20世纪70年代末,我就知道了陆学艺这个人名。1978年,我从黑龙江生产建设兵团考入了中国人民大学农业经济系学习。不久,党的十一届三中全会召开,农村拉开了改革的序幕。当时,我已有了下乡务农十年的经历,又在读农业经济学,自然对农村改革的情况十分关注。记得从1979年下半年起,我从中国社会科学院《未定稿》编辑部的王小强同志那里,陆续得到了几篇署名陆学艺或他与人合写的农村调研报告。这些报告,真切地描述了当时农业农村落后、农民贫困的现状,强烈地呼喊着应当改革农村经济体制、赋予农民经营自主权。

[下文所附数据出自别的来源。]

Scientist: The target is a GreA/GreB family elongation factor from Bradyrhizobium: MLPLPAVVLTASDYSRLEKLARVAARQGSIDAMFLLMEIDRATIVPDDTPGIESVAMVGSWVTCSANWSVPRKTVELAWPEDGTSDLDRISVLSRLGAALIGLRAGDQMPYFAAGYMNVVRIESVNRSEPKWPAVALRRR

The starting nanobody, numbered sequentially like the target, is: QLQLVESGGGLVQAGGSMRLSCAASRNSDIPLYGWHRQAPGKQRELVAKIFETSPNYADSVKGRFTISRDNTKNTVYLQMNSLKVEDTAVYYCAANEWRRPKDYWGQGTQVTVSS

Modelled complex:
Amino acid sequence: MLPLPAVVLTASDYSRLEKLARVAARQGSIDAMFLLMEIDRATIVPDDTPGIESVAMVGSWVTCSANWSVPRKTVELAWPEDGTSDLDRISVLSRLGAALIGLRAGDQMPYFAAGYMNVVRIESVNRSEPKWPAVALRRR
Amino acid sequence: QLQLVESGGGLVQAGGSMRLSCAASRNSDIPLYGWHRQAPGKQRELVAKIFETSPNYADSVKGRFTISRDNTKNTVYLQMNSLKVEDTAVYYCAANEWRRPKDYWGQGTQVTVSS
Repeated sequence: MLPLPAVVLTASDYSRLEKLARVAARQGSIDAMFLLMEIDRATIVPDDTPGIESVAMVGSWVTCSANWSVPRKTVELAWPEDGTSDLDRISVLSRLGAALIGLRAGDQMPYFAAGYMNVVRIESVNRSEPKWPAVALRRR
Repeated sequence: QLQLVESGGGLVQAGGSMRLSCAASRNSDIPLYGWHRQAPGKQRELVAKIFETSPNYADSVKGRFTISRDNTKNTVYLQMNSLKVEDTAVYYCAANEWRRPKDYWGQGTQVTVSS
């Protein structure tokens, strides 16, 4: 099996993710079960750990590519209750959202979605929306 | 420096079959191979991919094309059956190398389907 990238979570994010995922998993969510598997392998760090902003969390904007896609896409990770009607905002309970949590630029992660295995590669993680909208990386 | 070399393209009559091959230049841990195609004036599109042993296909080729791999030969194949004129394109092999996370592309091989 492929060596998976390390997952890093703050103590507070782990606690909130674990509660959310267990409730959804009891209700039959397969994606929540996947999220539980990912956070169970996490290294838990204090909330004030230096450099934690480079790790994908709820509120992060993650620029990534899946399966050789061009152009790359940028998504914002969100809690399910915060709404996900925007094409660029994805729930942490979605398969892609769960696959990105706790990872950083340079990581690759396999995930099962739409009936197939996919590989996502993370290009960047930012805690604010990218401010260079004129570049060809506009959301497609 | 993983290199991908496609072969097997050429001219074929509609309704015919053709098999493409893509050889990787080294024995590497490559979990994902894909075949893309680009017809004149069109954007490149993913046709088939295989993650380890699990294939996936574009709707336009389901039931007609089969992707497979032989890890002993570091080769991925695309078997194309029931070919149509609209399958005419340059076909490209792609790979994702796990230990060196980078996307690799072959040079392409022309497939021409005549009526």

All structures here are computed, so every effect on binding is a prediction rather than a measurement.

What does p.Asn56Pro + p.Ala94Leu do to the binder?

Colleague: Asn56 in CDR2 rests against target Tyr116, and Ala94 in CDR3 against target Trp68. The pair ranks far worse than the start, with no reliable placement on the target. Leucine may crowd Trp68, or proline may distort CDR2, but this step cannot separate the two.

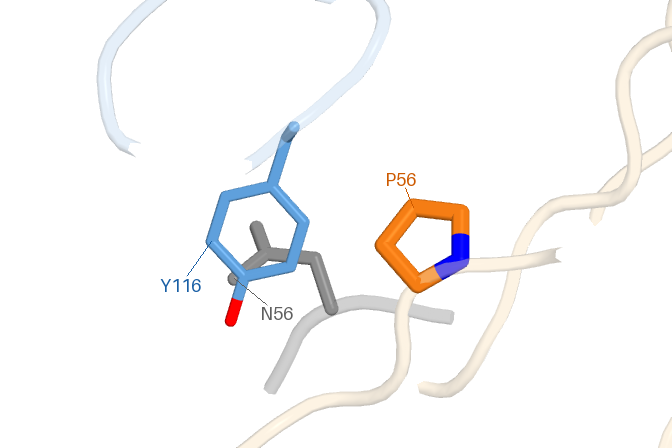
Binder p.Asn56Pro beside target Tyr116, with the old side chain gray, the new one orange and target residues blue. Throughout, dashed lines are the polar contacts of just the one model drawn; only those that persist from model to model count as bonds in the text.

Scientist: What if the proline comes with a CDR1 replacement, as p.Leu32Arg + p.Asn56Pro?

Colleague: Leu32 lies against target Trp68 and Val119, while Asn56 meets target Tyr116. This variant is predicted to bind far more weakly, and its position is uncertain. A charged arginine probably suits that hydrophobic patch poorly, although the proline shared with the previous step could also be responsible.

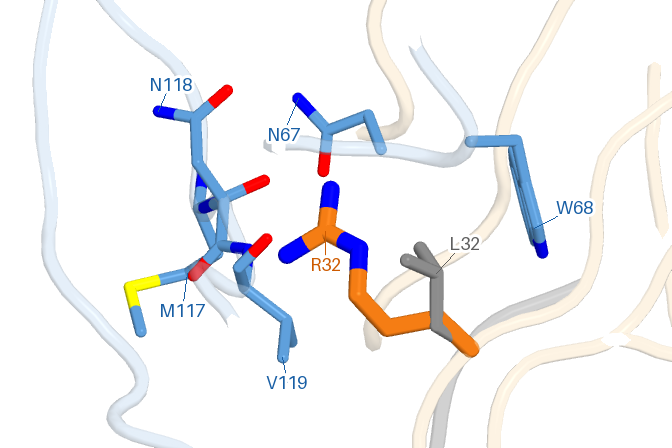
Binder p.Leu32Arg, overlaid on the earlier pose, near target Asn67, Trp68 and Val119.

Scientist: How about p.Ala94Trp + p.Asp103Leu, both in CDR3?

那时,我还没有见过陆学艺本人,但从他那些文章的字里行间,我读出了他是一个有学问、有情怀、有担当的人。记得在1981年底的一次关于农业生产责任制的研讨会上,我第一次见到了陆学艺。我在会上简要介绍了暑假时到安徽省凤阳县小岗村所做的农户家计调查的情况。会议结束后,陆学艺过来问了我几个具体问题,并说,他看到过几份我们今年暑期到凤阳农村调查的报告,觉得不错。然后他问我,是南方人吗?我说我祖籍江苏丹阳,但生在上海。他又问,你名字中的“锡文”这个名字有什么来由,我说,我出生时,父亲正在无锡文化教育学院,于是就给我起了“锡文”这个名字。他笑着对我说,那我们可以算是半个老乡了。我告诉他,我读了他的不少文章,很受教益;但不明白他作为一个哲学研究者,怎么会如此执着的研究农村问题?他说,不管是研究什么的,都不能脱离实际,都得为国家和人民的需要服务;眼下最需要的不就是研究农村改革、为“包产到户”正名吗?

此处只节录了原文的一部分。